Her anxiety was a low, manageable buzz. She had a song she liked on her phone. She hadn’t bothered to figure out how to connect the phone to the truck’s stereo, and so let it play tinny and soft from the phone’s speakers, bopping along to a melody she couldn’t quite hear but knew well enough to sing anyway. Sitting next to her was the second volume of a comic series that she was looking forward to starting over dinner. The air through the window was dry and cool. Not that she was ever calm, but if she were to be calm, it would look like this.
She had stopped to pee at a McDonald’s with a plaque indicating it once was a historical school of some sort, but now it wasn’t a school, it was a McDonald’s, and she peed at it. Given how often people stop at those places to use the toilet without spending any money, she wondered, were they more restaurantor public bathroom on a sheer numbers level? It was an interesting question, and she had nothing but flat road hours to think it over. No plans to stop again until dinner, and dinner would be as late as she could make it. There would be miles done today. She could use the pay, and even more so the sense of movement. The feeling that she was getting somewhere even if she would have to turn right around and head back.
Thump. She felt the vibration through her seat before she heard the noise. Thump thump. THUMP. At first she thought it was her tires going funny, but then realized the sound was coming from the trailer. To be heard all the way up in the cab, above the whoosh of the air and the growling cough of the engine, it must have been seriously loud. (And there it was again, THUMP.) A beast the size of a grizzly bear, running back and forth, slamming into the walls.
There her fear was, right where she always left it, deep in her throat. Metal and acid washed over her tongue and perspired out onto her palms.
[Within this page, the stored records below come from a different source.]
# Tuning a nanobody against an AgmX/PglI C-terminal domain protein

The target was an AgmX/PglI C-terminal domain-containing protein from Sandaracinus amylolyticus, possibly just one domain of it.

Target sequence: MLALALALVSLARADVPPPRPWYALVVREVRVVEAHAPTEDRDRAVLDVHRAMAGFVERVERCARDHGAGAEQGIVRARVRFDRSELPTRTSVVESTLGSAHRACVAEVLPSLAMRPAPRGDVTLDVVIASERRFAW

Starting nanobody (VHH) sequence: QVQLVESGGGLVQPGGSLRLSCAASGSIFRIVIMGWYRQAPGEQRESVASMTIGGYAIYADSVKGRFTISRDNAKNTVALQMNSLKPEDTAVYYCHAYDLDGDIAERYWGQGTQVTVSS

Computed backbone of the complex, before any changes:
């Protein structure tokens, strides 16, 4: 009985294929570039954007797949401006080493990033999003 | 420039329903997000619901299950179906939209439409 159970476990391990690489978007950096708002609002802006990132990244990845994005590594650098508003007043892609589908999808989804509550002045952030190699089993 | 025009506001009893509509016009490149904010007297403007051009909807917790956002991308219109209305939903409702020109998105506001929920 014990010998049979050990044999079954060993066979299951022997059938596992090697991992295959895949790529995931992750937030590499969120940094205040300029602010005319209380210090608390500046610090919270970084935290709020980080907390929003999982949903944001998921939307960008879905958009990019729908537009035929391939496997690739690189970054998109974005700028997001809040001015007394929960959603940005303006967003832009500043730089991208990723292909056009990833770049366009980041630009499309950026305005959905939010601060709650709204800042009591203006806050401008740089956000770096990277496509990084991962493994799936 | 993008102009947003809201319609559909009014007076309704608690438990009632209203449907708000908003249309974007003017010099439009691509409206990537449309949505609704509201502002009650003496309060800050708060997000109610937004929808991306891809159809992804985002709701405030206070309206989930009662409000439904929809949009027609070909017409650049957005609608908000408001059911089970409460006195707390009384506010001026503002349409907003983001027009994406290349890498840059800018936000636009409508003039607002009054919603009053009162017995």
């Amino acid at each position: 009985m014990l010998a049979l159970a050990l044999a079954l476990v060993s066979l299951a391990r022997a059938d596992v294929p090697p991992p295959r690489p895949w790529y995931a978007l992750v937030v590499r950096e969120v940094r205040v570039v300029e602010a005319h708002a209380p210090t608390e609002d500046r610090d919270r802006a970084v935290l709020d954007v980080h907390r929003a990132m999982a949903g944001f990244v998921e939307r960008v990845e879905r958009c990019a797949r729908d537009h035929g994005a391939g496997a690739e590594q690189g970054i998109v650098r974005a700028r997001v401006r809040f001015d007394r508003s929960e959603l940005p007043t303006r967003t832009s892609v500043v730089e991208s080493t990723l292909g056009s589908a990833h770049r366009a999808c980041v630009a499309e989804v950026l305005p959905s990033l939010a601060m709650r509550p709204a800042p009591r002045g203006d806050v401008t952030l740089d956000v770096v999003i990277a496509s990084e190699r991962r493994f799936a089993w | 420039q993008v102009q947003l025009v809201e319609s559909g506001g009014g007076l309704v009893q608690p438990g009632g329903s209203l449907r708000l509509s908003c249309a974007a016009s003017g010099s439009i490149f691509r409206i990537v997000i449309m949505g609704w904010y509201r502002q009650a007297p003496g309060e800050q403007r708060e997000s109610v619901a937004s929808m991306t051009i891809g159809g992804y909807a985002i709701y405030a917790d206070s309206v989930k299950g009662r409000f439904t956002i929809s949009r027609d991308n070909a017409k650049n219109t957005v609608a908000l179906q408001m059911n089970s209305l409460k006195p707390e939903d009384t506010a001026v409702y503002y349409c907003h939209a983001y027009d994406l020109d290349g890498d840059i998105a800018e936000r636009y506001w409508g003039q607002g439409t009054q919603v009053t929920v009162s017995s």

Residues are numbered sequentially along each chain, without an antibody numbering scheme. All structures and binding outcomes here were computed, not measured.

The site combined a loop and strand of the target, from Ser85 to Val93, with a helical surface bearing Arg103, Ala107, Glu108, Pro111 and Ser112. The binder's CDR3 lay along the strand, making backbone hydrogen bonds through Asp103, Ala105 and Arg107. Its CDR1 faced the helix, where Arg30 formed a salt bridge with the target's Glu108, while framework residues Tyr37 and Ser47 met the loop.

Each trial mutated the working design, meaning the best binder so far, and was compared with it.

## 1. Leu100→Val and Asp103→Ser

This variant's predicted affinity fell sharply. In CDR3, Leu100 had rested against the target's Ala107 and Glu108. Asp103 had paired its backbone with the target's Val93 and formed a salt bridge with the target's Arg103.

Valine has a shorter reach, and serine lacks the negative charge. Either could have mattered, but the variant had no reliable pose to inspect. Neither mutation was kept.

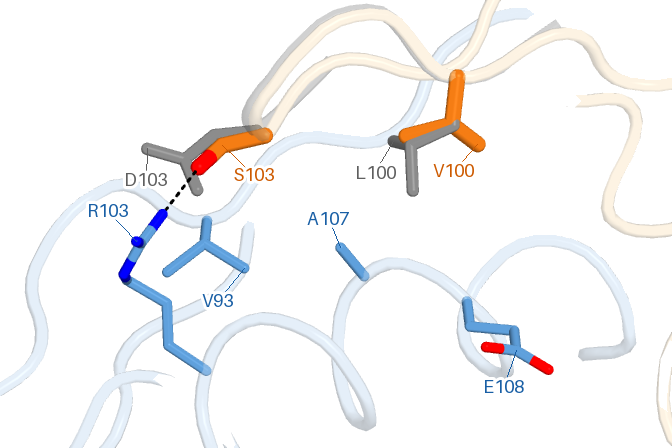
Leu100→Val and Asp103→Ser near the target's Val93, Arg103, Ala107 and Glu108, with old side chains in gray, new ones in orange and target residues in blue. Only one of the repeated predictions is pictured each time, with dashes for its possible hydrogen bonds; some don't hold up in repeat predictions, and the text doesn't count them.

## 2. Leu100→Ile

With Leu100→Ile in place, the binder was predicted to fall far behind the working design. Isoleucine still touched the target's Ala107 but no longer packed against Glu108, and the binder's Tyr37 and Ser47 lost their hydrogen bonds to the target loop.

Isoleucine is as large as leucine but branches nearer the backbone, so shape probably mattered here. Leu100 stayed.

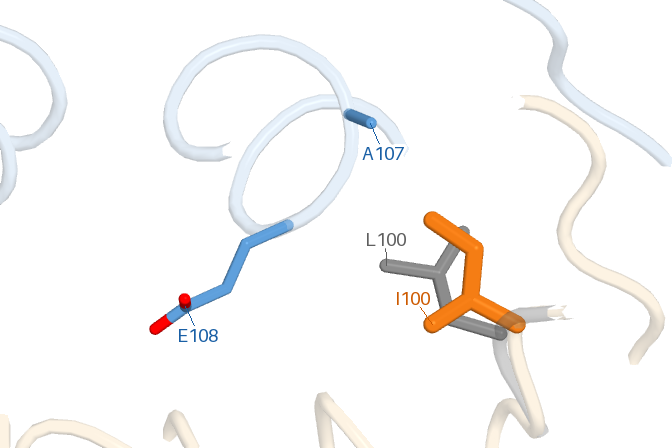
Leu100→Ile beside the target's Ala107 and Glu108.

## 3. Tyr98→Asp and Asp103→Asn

Her chest was a closing door. A monster in her trailer. Ridiculous. Absurd. A fairy tale. But hadn’t she seen monsters on these roads?
No way from the trailer to the cab, and so she just wouldn’t stop. She would drive and drive forever. She wouldn’t eat, her truck wouldn’t take fuel, she would be saved by the miracle of sheer movement. Because she couldn’t bear to think what would happen when her body or her truck forced her to stop.